WORK ITEM.
The word "biologist" marks the lines to copy; find all of them in the entries below.

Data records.
----------
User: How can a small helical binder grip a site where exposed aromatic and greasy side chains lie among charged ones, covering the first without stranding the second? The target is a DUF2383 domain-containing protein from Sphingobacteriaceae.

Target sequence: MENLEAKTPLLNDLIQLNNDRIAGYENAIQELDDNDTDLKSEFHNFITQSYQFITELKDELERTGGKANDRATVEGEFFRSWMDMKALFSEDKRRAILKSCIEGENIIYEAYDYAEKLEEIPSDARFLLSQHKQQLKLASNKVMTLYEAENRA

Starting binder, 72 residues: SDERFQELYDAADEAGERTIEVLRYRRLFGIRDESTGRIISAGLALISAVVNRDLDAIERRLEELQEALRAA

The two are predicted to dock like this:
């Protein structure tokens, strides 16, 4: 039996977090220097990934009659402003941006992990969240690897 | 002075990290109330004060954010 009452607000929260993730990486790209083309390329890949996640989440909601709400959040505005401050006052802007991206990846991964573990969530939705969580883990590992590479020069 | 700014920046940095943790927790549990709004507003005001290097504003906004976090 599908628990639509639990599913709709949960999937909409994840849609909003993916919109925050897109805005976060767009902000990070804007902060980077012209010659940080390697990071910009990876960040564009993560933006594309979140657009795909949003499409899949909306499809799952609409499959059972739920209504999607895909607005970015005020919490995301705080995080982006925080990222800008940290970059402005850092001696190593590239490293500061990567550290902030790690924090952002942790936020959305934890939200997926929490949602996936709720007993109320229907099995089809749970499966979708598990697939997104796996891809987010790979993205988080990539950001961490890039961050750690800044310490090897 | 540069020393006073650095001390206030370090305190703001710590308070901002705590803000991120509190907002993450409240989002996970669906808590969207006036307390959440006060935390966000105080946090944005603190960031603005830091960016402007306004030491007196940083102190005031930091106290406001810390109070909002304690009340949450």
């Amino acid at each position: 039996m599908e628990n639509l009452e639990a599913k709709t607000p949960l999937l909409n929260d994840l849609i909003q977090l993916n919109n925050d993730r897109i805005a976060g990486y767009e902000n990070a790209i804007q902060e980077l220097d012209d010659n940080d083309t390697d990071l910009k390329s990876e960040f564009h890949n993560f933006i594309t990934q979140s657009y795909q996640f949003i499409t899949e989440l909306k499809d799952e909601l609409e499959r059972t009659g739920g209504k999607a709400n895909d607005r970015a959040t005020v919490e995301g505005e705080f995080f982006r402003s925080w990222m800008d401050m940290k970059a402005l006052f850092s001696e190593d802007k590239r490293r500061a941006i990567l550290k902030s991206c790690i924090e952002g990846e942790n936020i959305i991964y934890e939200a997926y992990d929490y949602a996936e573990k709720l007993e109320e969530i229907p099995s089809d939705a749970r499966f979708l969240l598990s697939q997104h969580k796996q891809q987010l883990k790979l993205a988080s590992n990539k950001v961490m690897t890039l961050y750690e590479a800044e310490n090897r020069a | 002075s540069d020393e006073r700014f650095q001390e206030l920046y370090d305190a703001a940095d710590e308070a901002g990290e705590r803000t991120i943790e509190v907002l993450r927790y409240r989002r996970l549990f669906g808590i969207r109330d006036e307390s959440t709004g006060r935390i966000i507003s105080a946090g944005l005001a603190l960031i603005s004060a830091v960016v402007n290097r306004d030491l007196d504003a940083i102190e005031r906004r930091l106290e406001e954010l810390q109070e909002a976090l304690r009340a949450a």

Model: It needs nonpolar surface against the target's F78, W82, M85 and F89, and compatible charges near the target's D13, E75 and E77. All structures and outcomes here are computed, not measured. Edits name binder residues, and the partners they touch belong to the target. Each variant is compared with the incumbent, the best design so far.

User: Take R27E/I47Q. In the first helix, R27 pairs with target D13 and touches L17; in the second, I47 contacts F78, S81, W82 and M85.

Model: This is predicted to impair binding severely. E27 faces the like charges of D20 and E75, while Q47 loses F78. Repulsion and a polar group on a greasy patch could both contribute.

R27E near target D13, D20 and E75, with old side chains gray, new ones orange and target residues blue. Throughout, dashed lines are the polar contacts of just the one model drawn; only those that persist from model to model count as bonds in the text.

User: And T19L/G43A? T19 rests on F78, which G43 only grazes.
----------
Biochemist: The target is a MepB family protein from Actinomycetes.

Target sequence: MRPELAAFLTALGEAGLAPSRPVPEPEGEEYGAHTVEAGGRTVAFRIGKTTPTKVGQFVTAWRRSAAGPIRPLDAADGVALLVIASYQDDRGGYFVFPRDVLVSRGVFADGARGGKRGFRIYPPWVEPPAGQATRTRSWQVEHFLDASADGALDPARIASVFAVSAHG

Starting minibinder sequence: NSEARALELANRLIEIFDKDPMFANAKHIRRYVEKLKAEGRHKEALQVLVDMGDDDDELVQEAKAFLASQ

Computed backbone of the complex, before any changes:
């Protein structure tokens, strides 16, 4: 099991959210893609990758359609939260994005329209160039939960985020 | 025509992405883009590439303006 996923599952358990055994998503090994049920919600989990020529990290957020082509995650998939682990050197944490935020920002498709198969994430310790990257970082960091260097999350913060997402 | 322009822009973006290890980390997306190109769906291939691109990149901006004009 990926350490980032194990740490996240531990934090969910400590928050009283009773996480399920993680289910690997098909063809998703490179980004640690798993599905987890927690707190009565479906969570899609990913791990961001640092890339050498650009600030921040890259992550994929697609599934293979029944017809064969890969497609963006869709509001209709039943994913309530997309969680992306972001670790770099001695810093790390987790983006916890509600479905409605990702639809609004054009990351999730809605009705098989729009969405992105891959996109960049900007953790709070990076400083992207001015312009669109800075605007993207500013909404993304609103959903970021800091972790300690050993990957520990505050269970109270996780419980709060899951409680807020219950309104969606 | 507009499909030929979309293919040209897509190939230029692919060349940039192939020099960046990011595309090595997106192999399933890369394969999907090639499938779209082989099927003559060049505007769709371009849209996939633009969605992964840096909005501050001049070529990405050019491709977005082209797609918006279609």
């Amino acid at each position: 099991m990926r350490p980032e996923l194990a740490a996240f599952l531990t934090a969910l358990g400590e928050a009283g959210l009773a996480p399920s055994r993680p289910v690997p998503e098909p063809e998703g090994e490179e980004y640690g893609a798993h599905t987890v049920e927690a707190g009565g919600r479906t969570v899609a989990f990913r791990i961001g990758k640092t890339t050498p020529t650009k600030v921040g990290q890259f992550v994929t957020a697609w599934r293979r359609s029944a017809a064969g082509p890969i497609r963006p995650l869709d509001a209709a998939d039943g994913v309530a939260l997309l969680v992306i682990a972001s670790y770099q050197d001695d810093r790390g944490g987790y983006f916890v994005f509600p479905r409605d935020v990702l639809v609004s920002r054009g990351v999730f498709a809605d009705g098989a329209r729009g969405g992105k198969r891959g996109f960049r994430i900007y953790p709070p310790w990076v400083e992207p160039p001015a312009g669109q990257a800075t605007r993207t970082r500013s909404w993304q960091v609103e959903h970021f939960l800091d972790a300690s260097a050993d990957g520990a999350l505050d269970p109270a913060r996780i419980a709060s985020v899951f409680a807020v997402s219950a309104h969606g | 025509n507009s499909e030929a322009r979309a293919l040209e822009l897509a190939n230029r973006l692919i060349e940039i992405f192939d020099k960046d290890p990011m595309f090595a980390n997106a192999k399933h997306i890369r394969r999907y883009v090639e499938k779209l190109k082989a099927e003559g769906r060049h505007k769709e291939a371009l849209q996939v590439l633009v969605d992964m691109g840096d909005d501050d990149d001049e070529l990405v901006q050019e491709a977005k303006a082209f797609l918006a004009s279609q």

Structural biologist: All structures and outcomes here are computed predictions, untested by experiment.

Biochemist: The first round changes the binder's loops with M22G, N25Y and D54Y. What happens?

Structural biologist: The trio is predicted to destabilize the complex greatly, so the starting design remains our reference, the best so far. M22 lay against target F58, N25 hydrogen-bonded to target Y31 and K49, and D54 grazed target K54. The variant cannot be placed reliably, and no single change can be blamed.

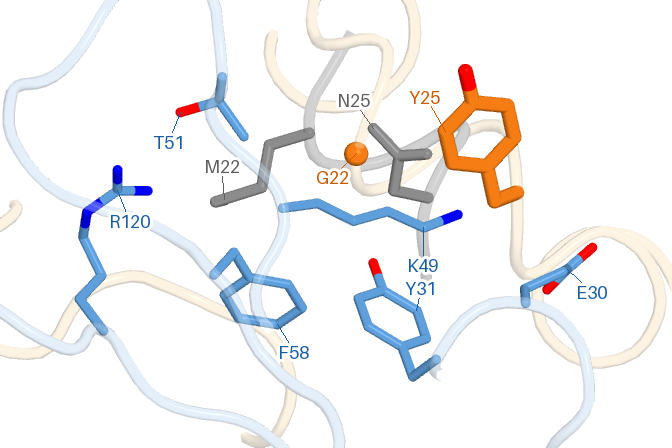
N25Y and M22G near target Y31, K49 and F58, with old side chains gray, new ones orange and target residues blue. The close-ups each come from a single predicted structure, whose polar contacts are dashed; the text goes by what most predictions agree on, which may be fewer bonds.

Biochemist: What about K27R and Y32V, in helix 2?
----------
EXERCISE ANSWER.
Structural biologist: All structures and outcomes here are computed predictions, untested by experiment.
Structural biologist: The trio is predicted to destabilize the complex greatly, so the starting design remains our reference, the best so far. M22 lay against target F58, N25 hydrogen-bonded to target Y31 and K49, and D54 grazed target K54. The variant cannot be placed reliably, and no single change can be blamed.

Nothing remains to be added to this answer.